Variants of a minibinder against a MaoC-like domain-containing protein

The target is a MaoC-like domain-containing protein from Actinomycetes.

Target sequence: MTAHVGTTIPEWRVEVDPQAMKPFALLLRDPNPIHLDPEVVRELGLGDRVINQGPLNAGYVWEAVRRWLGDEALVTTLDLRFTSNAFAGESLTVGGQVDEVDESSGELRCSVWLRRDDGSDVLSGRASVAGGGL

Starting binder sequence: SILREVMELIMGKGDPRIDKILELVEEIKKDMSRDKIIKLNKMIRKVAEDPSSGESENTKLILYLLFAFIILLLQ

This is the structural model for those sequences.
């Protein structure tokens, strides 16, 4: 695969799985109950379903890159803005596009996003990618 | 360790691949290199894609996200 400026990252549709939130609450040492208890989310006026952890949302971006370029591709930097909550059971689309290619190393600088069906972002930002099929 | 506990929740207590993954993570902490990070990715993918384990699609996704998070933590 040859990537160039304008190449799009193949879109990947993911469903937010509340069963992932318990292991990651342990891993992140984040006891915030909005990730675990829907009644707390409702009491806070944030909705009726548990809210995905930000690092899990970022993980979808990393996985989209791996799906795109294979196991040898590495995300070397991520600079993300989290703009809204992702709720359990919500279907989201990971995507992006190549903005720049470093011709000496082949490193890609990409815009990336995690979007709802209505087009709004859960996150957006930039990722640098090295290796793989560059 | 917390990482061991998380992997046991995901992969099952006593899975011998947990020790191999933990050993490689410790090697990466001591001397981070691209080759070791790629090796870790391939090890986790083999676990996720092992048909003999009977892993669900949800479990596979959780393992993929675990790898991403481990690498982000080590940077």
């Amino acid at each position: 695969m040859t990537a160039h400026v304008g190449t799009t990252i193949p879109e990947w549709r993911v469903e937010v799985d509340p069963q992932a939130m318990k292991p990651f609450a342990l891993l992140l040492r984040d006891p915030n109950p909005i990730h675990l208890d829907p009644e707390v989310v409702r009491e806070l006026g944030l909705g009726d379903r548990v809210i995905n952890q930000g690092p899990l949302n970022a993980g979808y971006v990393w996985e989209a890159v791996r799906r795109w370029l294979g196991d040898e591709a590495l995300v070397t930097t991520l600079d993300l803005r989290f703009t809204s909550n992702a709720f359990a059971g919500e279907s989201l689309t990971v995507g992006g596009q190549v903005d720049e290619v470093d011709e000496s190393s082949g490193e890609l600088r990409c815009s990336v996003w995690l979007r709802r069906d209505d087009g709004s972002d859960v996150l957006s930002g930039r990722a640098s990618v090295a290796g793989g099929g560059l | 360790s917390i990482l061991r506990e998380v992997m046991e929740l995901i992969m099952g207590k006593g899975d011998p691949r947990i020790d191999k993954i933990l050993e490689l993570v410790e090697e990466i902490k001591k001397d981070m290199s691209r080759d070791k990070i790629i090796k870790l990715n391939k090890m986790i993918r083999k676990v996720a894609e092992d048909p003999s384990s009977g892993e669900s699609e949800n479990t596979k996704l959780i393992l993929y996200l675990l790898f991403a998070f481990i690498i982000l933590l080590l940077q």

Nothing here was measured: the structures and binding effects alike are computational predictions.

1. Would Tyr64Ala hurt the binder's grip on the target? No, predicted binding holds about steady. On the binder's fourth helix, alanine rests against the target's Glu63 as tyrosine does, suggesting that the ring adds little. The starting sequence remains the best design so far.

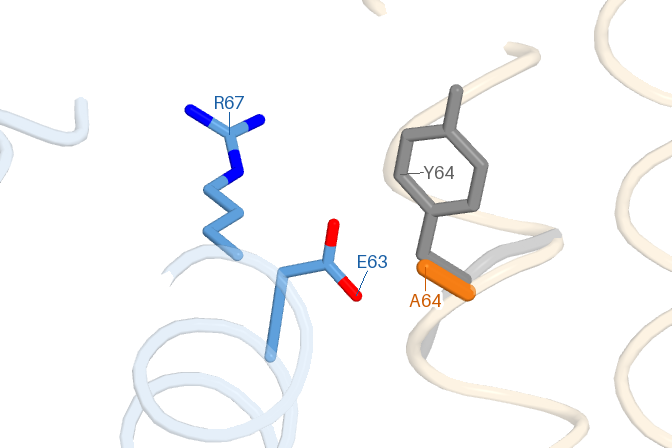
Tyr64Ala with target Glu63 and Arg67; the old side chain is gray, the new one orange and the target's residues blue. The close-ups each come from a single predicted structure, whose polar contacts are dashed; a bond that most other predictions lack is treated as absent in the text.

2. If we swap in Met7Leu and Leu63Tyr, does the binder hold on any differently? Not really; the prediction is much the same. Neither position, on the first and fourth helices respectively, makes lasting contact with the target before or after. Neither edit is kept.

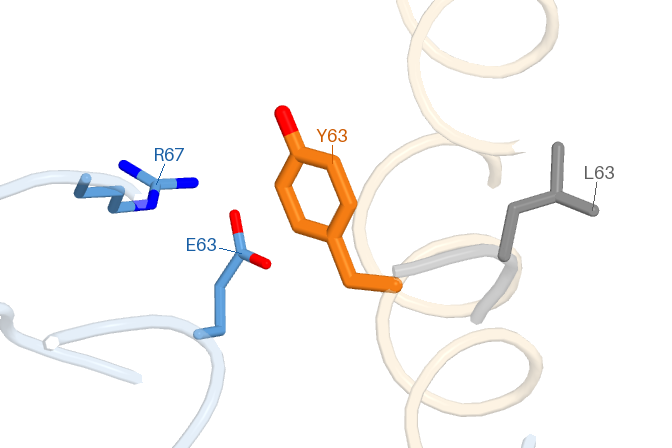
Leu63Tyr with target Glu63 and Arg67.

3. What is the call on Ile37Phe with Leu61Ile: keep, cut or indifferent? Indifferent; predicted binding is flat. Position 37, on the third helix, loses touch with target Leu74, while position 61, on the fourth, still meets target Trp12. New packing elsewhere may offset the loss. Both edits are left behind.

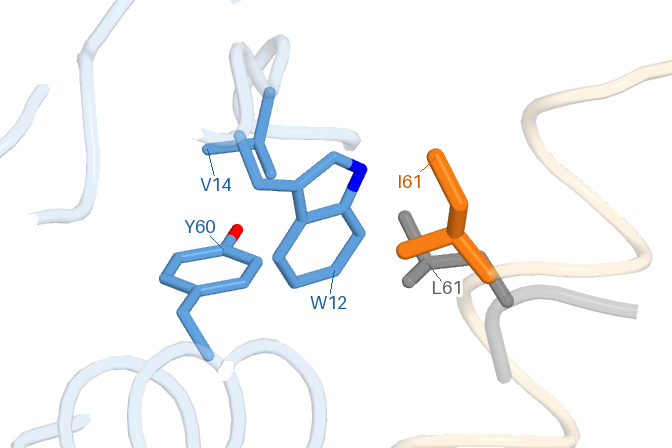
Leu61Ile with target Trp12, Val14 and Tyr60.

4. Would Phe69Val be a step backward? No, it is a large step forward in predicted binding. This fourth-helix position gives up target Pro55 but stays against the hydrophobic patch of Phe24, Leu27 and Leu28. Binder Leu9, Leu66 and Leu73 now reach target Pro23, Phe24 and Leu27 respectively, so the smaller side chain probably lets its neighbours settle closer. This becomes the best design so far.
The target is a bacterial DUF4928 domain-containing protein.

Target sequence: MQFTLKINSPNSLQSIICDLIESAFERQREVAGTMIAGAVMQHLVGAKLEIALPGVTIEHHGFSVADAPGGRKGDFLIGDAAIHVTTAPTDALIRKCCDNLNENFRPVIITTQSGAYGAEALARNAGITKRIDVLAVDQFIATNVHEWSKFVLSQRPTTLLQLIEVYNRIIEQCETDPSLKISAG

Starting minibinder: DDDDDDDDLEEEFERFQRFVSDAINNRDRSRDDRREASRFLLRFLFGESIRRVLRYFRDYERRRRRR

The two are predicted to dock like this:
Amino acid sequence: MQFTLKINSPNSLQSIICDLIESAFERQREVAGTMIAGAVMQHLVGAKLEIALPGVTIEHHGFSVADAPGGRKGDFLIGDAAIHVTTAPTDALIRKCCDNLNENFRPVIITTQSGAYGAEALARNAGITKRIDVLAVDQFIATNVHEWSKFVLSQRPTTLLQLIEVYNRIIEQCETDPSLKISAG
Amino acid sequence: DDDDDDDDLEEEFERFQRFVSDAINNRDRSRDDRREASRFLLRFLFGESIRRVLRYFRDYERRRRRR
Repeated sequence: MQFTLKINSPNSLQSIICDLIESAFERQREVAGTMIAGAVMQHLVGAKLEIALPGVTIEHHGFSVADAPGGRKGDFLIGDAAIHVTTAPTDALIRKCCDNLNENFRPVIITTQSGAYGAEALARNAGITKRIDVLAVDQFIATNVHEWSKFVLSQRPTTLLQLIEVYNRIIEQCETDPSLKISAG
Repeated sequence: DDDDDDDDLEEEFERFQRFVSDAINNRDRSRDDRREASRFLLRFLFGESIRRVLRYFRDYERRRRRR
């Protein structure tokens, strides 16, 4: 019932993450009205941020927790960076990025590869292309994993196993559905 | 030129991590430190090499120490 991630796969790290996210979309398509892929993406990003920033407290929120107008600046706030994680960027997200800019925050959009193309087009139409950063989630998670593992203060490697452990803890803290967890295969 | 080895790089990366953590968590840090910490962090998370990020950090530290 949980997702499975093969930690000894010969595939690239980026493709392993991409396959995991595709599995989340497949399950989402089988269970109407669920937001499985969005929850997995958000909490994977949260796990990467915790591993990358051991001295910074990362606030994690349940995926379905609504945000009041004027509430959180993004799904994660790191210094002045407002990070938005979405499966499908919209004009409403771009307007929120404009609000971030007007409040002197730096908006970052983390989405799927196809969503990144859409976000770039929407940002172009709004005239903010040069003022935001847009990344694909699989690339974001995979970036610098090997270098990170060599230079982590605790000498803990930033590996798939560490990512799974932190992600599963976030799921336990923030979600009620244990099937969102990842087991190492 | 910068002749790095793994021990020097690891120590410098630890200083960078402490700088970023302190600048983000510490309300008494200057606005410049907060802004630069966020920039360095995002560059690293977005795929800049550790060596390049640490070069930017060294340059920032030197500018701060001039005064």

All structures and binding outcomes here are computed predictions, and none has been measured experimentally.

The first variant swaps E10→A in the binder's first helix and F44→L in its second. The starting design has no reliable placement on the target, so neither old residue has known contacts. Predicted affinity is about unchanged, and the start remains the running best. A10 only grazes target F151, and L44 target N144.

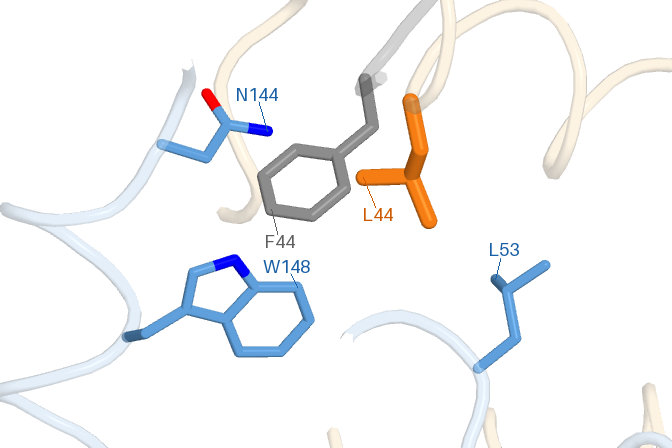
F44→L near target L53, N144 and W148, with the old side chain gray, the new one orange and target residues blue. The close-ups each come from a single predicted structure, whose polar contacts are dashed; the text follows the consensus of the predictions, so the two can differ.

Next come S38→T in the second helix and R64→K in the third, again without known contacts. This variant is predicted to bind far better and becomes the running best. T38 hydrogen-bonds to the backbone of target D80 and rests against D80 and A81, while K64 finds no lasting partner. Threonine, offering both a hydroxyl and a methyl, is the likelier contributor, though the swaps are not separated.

> _TASK DIRECTIONS_:
Note how many lines of the entries contain the string "blue", then give that number by itself.

> _ANSWER FOR THE TASK_:
2